[Records from a data collection]
□ □ □ □ □

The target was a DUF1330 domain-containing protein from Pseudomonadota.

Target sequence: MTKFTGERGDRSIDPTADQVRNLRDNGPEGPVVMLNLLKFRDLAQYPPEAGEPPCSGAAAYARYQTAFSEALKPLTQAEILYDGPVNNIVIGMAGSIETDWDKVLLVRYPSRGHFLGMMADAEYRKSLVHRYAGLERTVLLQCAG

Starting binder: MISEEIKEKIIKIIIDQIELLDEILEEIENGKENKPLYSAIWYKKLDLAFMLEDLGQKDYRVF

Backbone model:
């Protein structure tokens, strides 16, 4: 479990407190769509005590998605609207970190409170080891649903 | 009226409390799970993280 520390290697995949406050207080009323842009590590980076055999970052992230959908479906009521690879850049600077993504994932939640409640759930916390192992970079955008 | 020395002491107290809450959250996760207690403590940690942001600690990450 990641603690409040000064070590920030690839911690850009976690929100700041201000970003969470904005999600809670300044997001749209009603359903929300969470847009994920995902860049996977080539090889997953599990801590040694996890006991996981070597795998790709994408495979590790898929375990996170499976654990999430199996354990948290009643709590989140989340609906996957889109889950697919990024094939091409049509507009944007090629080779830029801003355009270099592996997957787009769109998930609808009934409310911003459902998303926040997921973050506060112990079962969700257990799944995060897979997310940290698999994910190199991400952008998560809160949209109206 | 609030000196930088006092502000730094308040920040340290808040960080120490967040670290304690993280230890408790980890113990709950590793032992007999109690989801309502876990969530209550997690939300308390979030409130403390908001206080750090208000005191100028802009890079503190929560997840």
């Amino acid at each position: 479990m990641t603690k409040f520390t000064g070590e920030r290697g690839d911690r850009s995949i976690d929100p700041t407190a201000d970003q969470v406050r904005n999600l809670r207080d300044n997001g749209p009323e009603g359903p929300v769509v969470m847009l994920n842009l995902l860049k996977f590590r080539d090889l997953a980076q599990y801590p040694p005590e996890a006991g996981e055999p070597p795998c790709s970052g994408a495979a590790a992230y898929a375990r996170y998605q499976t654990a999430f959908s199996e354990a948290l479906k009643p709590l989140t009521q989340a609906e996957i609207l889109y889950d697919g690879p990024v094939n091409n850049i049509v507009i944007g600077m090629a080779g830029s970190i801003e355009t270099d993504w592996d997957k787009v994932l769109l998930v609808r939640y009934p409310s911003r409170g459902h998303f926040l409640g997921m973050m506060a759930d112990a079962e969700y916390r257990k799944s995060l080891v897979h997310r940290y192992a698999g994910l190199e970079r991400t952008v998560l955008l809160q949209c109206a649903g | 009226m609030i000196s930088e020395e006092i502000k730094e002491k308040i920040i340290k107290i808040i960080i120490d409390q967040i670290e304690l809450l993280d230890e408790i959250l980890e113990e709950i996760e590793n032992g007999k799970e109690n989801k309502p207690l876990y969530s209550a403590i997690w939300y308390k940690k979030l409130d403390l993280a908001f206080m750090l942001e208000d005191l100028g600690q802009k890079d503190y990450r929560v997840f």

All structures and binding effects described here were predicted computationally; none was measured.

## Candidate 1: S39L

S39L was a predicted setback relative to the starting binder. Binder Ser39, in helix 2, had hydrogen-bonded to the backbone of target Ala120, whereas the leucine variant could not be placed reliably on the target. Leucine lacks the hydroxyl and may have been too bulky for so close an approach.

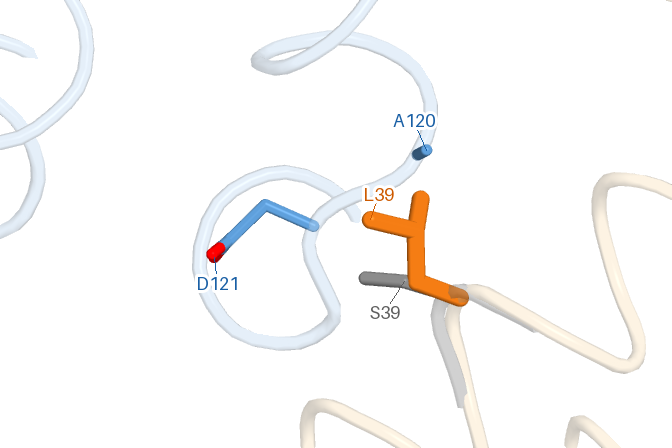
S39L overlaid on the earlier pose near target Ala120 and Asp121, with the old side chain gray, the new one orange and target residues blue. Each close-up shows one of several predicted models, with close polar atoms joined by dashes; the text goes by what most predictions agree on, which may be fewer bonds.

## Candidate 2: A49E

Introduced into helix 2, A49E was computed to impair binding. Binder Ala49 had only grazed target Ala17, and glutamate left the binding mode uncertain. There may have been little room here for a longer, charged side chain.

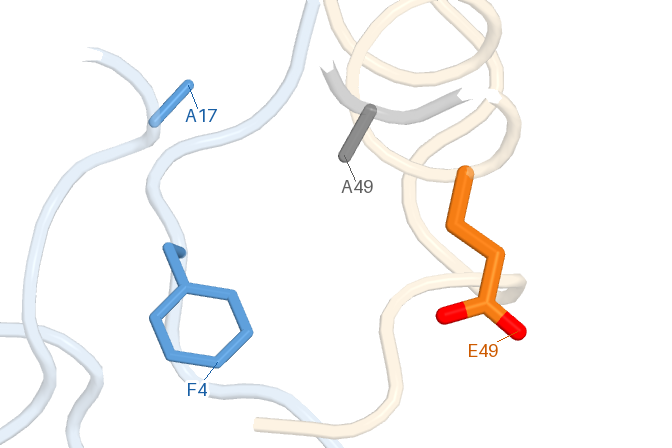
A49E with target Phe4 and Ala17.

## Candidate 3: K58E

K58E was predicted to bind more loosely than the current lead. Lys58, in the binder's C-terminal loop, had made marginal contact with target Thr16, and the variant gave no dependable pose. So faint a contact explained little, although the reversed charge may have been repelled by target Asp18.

□ □ □ □ □

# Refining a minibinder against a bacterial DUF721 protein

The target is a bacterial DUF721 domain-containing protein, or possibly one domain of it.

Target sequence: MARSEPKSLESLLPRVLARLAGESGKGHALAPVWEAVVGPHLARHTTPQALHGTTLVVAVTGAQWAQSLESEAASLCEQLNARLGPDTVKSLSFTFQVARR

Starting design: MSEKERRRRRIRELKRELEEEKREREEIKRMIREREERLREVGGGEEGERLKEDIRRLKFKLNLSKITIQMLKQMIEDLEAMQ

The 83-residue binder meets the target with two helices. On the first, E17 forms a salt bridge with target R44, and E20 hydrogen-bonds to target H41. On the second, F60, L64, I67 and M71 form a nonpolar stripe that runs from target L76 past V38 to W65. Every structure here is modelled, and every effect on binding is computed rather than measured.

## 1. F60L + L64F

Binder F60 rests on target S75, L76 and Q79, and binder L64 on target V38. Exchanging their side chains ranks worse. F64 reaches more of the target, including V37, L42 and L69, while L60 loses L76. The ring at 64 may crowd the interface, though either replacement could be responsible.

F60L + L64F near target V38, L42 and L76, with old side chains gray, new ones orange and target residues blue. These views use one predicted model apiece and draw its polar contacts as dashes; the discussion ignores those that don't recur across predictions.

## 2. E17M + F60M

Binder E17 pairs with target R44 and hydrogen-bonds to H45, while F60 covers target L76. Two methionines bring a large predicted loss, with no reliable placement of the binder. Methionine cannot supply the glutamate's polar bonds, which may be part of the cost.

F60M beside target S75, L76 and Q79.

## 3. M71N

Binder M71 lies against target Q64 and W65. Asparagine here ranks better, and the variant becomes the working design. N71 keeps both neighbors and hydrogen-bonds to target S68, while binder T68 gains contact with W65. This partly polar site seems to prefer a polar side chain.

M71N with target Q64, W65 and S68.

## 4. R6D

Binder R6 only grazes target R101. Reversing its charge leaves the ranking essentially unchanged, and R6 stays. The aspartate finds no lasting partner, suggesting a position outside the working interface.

□ □ □ □ □

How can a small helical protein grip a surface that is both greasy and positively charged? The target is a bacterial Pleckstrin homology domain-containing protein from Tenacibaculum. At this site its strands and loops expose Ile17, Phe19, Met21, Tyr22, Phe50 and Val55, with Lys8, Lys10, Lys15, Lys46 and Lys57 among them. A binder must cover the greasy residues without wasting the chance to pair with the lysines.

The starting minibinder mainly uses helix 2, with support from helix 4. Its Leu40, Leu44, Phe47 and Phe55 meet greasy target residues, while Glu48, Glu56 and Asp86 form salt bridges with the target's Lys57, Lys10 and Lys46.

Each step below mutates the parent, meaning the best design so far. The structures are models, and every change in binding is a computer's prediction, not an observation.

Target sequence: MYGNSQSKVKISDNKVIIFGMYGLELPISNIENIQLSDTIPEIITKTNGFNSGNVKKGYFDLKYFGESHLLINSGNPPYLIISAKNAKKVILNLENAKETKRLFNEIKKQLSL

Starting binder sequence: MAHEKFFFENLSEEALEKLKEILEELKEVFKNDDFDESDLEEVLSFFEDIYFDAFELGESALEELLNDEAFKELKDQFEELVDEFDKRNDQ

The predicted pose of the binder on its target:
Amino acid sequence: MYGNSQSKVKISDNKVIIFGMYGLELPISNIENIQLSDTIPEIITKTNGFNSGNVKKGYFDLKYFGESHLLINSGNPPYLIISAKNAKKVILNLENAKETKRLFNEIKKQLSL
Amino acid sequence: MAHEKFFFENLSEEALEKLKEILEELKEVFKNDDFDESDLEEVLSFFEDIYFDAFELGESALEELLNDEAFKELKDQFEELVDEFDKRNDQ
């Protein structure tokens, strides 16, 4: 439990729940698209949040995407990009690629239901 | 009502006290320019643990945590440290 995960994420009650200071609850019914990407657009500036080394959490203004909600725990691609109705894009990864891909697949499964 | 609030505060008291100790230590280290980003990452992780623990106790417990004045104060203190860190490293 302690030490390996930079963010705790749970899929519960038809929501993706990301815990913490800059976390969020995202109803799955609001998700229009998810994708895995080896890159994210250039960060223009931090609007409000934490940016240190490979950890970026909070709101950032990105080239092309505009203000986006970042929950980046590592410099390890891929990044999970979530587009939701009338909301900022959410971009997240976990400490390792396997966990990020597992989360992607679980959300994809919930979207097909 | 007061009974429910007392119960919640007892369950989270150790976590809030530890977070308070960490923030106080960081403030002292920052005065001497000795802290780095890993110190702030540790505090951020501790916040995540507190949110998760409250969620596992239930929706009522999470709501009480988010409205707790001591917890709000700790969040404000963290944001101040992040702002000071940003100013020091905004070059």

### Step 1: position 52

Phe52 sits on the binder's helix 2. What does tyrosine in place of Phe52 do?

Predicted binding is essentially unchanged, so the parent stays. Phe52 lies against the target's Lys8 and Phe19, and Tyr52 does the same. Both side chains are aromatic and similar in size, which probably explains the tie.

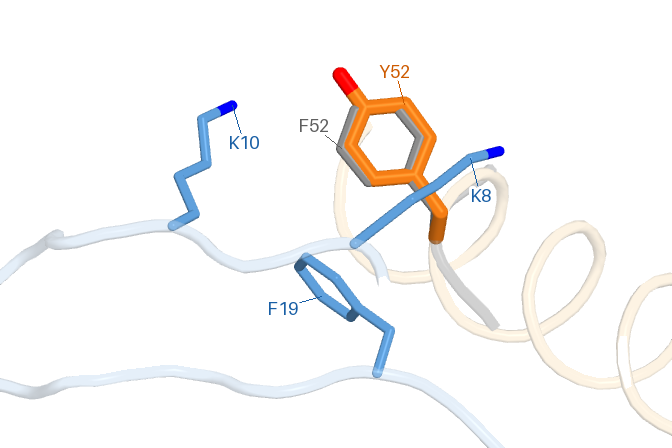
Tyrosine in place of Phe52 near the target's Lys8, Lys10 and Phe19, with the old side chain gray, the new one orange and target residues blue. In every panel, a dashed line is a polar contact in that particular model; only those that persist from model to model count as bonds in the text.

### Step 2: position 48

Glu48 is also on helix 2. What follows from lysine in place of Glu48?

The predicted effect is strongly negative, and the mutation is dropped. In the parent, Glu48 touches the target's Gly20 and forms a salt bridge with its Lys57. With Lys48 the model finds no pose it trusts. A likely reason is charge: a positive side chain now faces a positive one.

□ □ □ □ □

EXERCISE PROMPT >> Look over the records. Copy the lines that include the word "Candidate".

EXERCISE RESPONSE >>
## Candidate 1: S39L
## Candidate 2: A49E
## Candidate 3: K58E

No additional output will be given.